Performance and Discussion: We evaluate the quality of our semi-supervised representation learning algorithms by applying it as a feature extractor on supervised datasets. Table 1 shows the test performance on UK Biobank Dataset with the state-of-art deep learning methods. With supervised deep learning methods, 2D CNN, it achieved accuracies with 77.5% and 74.9%. Our SCGANs achieved performance with significant increase, 92.5% and 89.3% accuracies. This is despite the state of the art models having no ability to discriminate the adversarial samples, whereas our model requires to training the generative model to produce the adversarial examples and can correctly classify both unmodified and adversarial samples. It improves not only robustness to adversarial examples, but also generalization performance for original examples. Meanwhile, our SCGANs also achieved a comparable result with the 3D CNN, which indicates opportunity for future 3D image synthesis models.

Table 1. The accuracy, precision rate and recall rate between the state-of-art deep learning approaches and our method.
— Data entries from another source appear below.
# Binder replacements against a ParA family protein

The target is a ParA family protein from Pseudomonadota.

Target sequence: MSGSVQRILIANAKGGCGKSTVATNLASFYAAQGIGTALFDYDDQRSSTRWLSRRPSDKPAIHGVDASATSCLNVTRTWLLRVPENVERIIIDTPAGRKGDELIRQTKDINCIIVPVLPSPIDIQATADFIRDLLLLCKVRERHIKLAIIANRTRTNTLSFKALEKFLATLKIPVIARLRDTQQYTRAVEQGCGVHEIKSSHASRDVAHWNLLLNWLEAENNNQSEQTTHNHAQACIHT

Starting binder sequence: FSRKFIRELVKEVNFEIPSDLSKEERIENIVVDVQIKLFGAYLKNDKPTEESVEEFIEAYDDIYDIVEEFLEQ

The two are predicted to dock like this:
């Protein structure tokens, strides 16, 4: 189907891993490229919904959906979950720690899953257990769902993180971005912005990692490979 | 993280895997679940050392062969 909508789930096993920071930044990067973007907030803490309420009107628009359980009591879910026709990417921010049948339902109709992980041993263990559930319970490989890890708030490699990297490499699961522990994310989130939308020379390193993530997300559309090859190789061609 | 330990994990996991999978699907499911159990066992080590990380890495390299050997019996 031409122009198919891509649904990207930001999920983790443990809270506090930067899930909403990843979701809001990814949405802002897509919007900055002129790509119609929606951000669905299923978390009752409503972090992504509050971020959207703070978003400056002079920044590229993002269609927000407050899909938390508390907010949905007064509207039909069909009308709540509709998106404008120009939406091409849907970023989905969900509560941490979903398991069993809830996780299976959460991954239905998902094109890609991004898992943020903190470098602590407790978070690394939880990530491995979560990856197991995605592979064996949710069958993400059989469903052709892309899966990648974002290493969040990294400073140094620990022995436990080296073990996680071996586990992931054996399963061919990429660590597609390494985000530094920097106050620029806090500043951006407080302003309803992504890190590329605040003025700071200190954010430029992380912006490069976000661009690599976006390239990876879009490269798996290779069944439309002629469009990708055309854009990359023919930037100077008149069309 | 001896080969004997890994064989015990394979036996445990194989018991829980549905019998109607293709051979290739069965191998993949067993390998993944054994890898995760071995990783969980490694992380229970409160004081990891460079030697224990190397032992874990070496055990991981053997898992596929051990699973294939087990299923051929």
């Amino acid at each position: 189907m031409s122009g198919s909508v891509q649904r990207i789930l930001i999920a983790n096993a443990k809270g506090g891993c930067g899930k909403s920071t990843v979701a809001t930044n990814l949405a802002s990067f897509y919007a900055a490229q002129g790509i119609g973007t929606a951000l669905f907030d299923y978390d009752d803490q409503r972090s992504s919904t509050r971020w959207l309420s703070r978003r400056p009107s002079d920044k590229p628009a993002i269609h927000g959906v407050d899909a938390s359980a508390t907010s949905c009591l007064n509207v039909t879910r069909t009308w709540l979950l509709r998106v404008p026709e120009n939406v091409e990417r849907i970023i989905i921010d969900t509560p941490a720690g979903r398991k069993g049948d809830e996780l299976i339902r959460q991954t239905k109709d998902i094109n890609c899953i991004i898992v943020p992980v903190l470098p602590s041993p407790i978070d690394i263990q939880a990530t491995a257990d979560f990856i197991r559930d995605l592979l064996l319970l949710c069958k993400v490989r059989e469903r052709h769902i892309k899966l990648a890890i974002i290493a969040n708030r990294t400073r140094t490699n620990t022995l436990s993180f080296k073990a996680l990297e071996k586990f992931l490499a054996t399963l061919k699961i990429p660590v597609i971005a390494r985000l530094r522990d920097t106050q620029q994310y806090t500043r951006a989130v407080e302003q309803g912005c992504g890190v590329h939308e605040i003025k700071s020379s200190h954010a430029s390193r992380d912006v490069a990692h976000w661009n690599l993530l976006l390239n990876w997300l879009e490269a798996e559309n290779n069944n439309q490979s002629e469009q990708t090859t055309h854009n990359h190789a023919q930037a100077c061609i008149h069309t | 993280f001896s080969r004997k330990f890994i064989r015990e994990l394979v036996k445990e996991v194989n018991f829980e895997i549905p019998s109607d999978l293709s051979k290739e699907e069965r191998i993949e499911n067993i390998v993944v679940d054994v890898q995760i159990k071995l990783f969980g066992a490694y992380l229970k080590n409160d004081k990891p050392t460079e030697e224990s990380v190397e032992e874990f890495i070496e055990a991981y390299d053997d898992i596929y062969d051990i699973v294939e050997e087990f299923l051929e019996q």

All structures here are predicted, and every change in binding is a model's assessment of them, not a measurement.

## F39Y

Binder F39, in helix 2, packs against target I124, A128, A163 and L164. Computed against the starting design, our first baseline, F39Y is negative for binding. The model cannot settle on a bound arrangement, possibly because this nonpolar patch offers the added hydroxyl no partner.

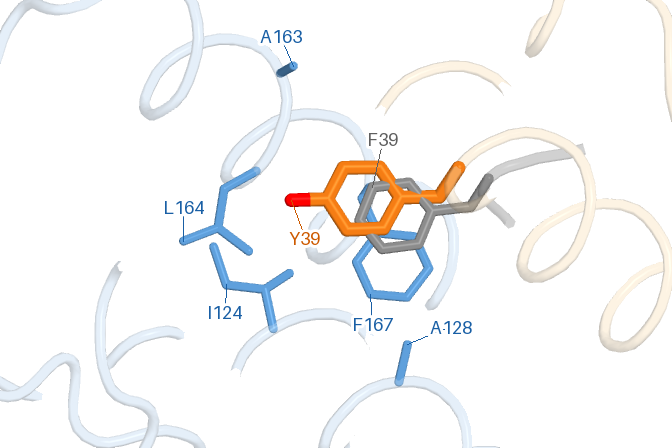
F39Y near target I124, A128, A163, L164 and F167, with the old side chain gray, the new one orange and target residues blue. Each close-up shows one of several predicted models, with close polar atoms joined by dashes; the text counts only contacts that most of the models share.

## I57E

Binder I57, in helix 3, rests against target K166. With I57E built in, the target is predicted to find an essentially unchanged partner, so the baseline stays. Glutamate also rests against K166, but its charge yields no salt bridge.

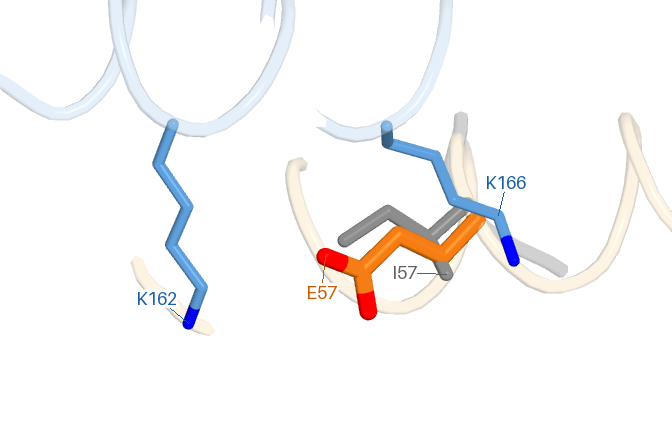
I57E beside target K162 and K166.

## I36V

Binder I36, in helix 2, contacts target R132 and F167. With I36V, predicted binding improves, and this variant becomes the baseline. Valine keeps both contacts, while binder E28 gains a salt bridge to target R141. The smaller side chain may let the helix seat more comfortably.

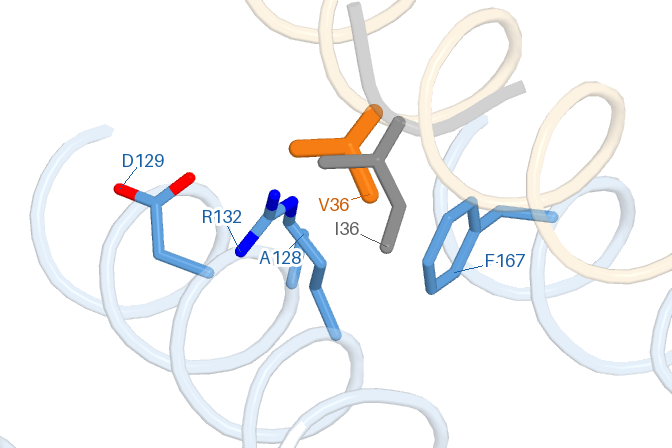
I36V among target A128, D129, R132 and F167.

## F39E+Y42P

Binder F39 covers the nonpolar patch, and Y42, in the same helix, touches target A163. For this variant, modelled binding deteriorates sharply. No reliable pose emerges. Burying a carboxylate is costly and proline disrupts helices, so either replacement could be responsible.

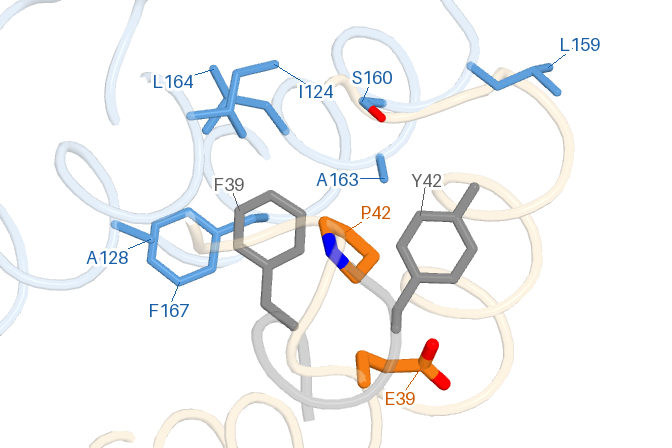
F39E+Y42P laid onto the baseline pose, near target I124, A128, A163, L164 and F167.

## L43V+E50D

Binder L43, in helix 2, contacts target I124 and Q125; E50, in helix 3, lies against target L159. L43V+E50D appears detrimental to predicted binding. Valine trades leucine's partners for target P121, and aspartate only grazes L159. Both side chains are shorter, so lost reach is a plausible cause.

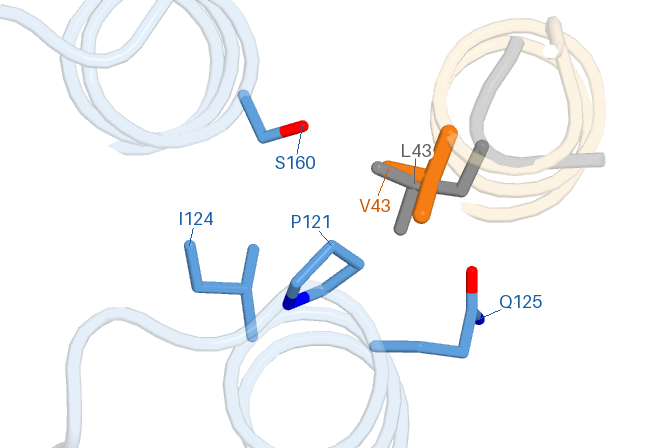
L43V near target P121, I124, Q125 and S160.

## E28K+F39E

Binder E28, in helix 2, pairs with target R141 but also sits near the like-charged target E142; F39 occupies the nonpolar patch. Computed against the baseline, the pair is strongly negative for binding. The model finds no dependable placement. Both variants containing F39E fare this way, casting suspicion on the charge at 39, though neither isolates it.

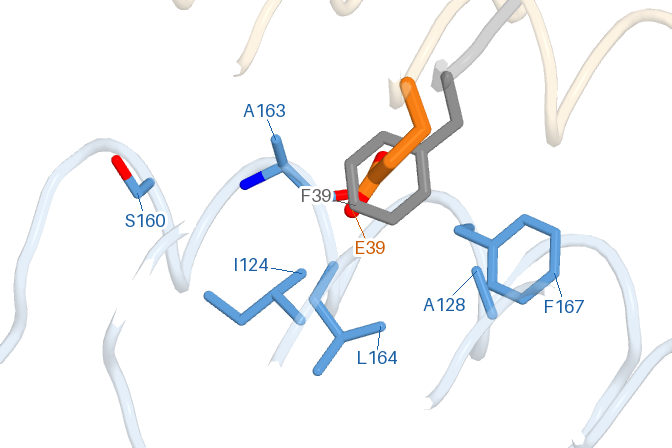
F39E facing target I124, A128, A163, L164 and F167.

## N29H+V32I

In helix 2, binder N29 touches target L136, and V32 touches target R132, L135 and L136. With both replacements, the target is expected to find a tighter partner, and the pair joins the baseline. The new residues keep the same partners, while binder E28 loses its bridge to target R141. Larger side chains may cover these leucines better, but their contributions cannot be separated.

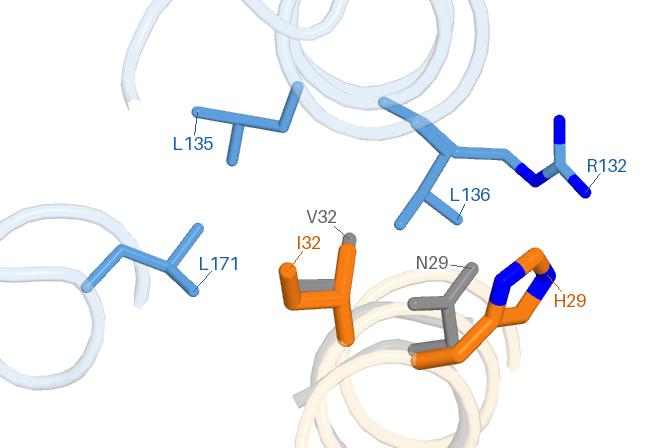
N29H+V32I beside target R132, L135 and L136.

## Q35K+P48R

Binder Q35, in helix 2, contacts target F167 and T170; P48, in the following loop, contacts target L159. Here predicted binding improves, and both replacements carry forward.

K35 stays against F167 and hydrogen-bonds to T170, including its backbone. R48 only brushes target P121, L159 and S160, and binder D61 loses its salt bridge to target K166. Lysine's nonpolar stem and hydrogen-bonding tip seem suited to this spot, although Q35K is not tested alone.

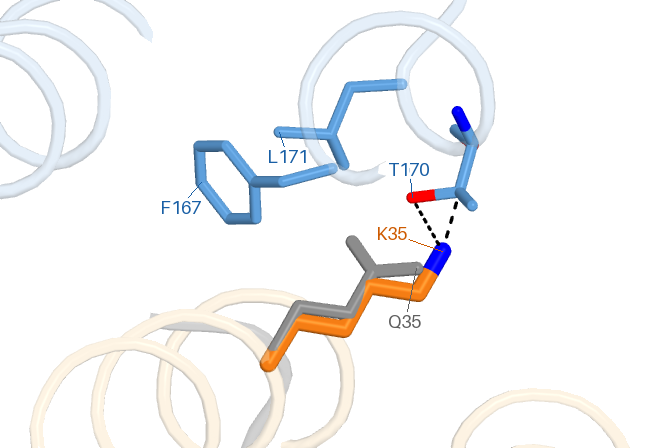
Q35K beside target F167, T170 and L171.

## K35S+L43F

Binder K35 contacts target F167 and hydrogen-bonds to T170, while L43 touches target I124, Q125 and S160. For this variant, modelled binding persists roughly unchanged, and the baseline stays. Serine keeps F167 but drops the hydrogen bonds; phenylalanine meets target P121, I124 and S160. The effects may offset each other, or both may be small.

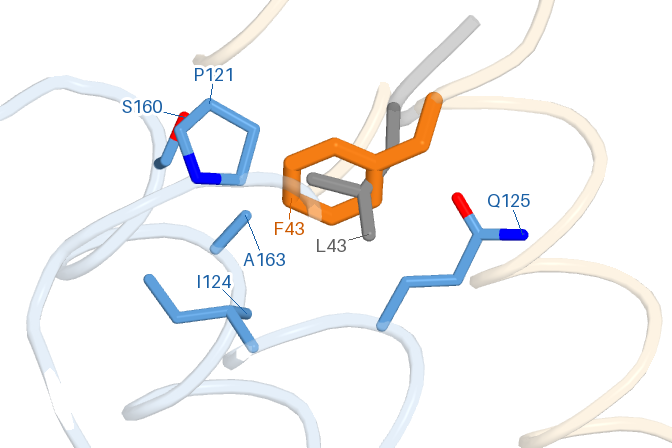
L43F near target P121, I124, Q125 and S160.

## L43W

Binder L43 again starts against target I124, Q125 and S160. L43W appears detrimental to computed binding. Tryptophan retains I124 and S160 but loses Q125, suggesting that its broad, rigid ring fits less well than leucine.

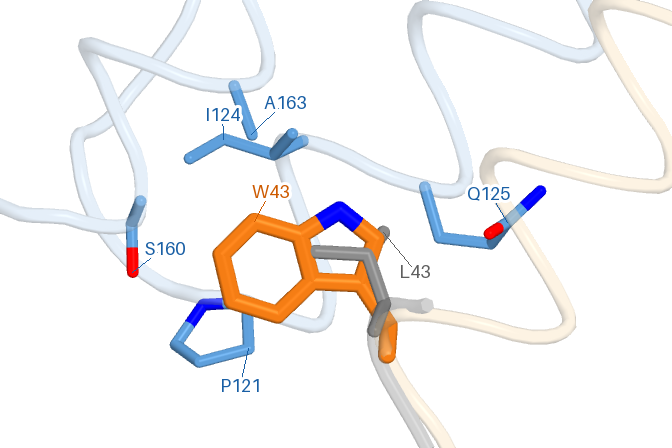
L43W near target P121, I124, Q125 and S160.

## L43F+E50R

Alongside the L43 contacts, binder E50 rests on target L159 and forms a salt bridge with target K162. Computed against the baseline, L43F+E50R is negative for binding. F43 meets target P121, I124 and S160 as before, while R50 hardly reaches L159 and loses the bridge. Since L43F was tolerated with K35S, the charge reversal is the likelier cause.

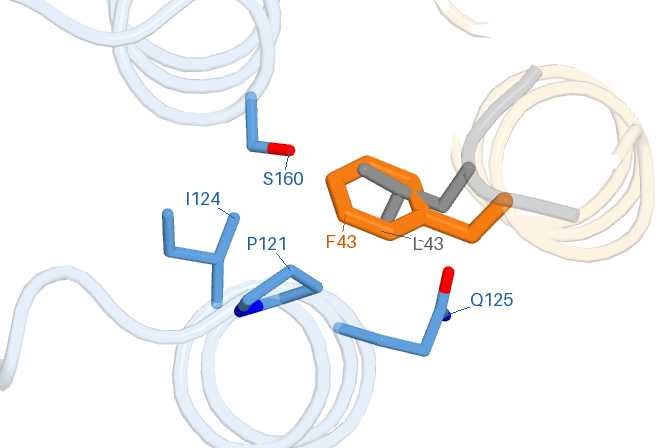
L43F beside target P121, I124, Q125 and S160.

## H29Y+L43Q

Our attribute classifiers are trained using nine folds and then evaluated on the remaining fold, cycling through all ten folds. Receiver Operating Characteristic (ROC) curves are obtained by saving the classifier outputs for each test pair in all ten folds and then sliding a threshold over all output values to obtain different false positive/detection rates. In Fig. 2, we demonstrate the ROC curve to show that our adversarial training (SCGANs) method can achieve ideal results. These results reinforce that adversarial examples are powerful samples for attribute leaning. In Fig. 2 we can see our proposed method can correctly classify a few challenging samples (True Positive) and adversarial samples (False Negative). Experimental results obtained confirm that adversarial training approach makes the model more robust to adversarial examples and generalization performance for original examples. Although the results show that the accuracy of the proposed method is slightly lower but comparable to that of 3D CNN, our SCGAN can reduce the computation cost, which is especially important in population imaging.

Fig. 2.
figure 2

MAS and MBS detection performance (Top) and sample test slices and their probability values (Bottom). ‘PA’ means the Probability value of being Apical slice; ‘PB’ means the Probability value of being Basal slice.

4 Conclusion

In this paper, we tackled the problem of defining missing apical and basal slices in large imaging databases. We illustrated the concept by proposing a SCGANs to CMR image studies from the UK Biobank pilot datasets. By training the classifier with the adversarial examples, our model can achieve a significant improvement in attribute representation. A well-trained attribute classifiers are performed on the candidates to corresponding categories. We also validated our model by comparing with traditional deep learning methods and applying them to UK Biobank data sets. The proposed model shows a high consistency with human perception and becomes superior compared to the state-of-the-art methods, showing its high potential. Our proposed semi-couple-GANs can also be easily applied and boost the results for other detection and segmentation tasks in medical image analysis.